There’s a closing reference to the 19th century French historian Ernest Renan. Renan’s concept of a nation, Tom tells us, “is that it can be ephemeral, it’s not there forever”. He then uses that idea of lack of national permanency to insinuate that the union of 1707 is one “whose time has come”. Tonight Tom Devine is giving a lecture at Glasgow University entitled The Decline (and possibly imminent fall?) of the Anglo-Scottish Union 1950-2014.

But Renan was writing about the life spans of nations, not the endurance of political or trading pacts between nations. He was writing in the 1880s, before the Commonwealth of Australia had been formed from a collection of crown colonies. Or Canada or India had been granted independence. He was writing in the context of imperial ambitions and empire building, not in the era of global institutions, like the United Nations or the World Bank and regional trading and defence pacts. Where is the evidence that the nations of either Scotland or England are feeling remotely ephemeral?

Tom Devine claims McCall Smith and Galloway are “just whistling in the wind”. I trust he doesn’t have to do too much whistling tonight.
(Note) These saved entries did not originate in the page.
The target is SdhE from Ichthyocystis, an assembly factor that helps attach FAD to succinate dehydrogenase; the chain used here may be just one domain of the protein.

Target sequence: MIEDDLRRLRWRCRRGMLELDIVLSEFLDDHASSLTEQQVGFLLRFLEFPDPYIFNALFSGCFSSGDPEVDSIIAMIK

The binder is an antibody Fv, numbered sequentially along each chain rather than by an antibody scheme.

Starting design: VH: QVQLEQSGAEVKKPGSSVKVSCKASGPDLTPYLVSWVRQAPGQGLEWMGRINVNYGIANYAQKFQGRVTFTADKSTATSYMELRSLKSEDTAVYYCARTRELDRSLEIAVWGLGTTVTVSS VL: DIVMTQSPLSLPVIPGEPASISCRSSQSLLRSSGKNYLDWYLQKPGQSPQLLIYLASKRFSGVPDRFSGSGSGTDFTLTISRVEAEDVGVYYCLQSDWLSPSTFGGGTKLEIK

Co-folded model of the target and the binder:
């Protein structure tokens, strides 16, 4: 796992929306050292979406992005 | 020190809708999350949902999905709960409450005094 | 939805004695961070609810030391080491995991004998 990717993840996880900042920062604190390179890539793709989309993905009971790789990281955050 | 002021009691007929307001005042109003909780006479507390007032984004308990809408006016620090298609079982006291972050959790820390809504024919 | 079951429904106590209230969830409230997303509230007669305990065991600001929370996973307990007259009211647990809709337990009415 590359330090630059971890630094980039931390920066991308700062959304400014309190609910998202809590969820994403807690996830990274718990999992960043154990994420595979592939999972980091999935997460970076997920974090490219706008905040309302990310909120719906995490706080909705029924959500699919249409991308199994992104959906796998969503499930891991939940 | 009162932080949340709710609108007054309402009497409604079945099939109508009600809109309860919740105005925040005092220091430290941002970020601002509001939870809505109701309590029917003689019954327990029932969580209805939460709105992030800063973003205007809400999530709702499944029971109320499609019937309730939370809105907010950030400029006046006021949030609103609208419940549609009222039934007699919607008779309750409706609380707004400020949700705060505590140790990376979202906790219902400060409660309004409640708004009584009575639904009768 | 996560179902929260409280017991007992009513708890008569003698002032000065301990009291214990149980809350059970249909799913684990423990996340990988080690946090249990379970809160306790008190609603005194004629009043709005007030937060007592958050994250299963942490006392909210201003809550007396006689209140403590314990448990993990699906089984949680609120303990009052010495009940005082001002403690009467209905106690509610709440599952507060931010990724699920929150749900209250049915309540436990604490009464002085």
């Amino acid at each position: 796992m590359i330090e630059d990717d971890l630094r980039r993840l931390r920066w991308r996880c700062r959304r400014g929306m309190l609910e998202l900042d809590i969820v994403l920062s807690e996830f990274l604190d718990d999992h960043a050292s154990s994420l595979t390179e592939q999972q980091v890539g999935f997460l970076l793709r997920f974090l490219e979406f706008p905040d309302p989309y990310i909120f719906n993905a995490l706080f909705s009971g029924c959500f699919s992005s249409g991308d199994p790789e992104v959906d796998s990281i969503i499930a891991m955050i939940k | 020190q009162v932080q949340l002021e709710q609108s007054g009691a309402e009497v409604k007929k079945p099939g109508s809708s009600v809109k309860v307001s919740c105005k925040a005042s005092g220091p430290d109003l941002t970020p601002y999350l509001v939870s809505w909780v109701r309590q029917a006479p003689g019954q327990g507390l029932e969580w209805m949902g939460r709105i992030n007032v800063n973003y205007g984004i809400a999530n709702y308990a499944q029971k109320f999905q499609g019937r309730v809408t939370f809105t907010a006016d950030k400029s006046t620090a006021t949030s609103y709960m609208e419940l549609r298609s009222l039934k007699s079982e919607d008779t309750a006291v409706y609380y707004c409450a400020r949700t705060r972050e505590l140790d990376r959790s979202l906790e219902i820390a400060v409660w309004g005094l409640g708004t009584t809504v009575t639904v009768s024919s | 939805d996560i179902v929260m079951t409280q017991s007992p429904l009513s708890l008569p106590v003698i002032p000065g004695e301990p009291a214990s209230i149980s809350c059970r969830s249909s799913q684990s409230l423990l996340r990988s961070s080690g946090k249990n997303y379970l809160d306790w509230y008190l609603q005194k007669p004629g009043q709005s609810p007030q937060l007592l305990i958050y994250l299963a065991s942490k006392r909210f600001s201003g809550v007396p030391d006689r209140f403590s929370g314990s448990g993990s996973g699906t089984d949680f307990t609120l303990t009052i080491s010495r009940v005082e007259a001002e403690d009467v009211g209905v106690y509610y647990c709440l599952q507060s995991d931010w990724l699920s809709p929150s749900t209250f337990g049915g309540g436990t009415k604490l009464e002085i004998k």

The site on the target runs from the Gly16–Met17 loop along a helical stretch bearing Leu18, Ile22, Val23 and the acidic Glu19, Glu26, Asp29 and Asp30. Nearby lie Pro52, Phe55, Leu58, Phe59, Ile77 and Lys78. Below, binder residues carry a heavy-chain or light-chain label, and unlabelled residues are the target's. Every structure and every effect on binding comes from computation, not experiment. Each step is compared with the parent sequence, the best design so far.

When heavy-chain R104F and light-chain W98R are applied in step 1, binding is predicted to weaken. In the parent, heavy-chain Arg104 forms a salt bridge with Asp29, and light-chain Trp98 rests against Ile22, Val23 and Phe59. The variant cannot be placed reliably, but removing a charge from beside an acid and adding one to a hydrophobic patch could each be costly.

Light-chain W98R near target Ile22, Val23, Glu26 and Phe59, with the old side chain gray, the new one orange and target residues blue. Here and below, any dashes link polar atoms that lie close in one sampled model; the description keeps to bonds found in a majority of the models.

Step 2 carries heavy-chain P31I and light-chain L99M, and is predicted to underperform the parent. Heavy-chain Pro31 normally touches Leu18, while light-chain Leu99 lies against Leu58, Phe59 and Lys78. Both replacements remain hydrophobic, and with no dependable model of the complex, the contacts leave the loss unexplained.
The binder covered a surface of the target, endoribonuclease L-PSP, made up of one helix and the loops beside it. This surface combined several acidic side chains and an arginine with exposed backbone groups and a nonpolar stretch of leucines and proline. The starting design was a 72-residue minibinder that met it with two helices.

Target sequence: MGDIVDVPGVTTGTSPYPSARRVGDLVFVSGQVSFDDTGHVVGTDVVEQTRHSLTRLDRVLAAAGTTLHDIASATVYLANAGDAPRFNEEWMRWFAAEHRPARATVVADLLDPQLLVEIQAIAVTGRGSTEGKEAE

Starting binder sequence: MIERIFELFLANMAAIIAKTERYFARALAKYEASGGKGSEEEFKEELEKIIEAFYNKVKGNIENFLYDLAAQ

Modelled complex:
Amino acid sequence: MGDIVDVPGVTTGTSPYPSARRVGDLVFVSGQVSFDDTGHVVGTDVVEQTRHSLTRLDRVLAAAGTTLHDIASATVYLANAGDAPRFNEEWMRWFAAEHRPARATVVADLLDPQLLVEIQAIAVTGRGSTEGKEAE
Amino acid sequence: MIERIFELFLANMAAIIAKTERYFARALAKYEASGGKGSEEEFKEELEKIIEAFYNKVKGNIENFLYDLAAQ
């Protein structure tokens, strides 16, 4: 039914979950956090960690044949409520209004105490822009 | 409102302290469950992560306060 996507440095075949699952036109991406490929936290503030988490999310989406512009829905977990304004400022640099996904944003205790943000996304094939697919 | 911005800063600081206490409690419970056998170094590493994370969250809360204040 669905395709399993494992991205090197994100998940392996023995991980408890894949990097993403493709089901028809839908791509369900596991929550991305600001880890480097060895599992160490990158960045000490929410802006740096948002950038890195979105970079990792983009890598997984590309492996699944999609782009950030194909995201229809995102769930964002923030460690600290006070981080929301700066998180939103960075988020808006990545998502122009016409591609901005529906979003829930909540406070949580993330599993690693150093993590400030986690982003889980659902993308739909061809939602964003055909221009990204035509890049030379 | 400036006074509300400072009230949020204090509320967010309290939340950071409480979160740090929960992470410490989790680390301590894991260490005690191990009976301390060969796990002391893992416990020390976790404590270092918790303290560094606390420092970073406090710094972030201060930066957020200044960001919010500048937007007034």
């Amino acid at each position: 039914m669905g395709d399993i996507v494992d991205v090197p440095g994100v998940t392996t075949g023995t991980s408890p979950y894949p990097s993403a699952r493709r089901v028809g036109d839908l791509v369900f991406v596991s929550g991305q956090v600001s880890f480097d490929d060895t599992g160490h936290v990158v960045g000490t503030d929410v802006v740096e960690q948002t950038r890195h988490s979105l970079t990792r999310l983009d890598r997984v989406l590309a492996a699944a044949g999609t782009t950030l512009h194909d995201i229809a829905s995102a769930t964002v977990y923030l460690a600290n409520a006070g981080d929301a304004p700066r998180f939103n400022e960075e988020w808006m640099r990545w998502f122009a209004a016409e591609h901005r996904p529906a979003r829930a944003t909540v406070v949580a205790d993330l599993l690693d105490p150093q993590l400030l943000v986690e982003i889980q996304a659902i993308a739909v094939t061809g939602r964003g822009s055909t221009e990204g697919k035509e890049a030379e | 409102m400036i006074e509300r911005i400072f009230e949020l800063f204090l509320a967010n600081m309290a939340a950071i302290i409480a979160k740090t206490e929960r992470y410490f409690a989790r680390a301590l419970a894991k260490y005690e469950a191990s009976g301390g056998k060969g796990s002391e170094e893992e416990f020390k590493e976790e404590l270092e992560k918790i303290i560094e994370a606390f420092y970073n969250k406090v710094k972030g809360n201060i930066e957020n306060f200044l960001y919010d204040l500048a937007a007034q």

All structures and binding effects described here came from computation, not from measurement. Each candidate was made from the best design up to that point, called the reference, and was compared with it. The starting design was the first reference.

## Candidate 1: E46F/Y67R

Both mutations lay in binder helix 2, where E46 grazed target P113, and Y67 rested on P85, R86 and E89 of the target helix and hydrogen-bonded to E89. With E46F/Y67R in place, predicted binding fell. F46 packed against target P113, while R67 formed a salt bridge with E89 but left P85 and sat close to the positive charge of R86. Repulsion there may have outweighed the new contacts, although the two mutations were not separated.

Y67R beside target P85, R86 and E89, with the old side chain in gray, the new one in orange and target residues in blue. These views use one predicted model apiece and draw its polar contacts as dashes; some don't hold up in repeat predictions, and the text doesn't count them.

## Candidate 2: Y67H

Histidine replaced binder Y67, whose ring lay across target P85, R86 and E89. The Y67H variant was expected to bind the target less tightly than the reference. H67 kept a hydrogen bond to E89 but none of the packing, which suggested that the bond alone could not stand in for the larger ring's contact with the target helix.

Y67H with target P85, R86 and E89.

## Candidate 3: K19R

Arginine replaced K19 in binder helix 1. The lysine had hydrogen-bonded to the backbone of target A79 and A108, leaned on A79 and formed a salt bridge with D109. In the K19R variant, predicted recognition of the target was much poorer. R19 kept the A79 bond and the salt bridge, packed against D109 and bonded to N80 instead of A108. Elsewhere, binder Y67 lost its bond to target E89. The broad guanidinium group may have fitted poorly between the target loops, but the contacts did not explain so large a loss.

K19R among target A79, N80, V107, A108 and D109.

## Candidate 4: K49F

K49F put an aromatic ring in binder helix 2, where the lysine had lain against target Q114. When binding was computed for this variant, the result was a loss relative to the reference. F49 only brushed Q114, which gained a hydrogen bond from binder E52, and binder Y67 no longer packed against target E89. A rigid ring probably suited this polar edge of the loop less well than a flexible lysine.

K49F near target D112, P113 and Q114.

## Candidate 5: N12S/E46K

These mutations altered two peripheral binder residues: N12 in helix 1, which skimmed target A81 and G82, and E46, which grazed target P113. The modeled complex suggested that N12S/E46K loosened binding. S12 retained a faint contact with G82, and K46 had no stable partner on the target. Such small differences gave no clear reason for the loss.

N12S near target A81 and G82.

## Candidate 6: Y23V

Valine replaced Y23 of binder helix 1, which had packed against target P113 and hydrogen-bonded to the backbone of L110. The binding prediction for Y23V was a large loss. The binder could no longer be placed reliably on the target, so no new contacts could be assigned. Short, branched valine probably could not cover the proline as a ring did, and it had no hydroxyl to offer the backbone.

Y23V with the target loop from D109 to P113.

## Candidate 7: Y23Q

And, of course we’ll all soon discover who’s whistling in what wind on Friday morning.

7 comments

  1. Outstanding article If this is all about ‘us taking control’ – why does this not haunt the Yesparate?
    “… five banks, including those two, and two major pensions and savings providers have all announced plans, in the event of a yes vote, to re-domicile south of the border. Some on the yes side… argue it will have no effect on jobs. But that’s not the point. Corporate control will move south…” Ahem – Exactly!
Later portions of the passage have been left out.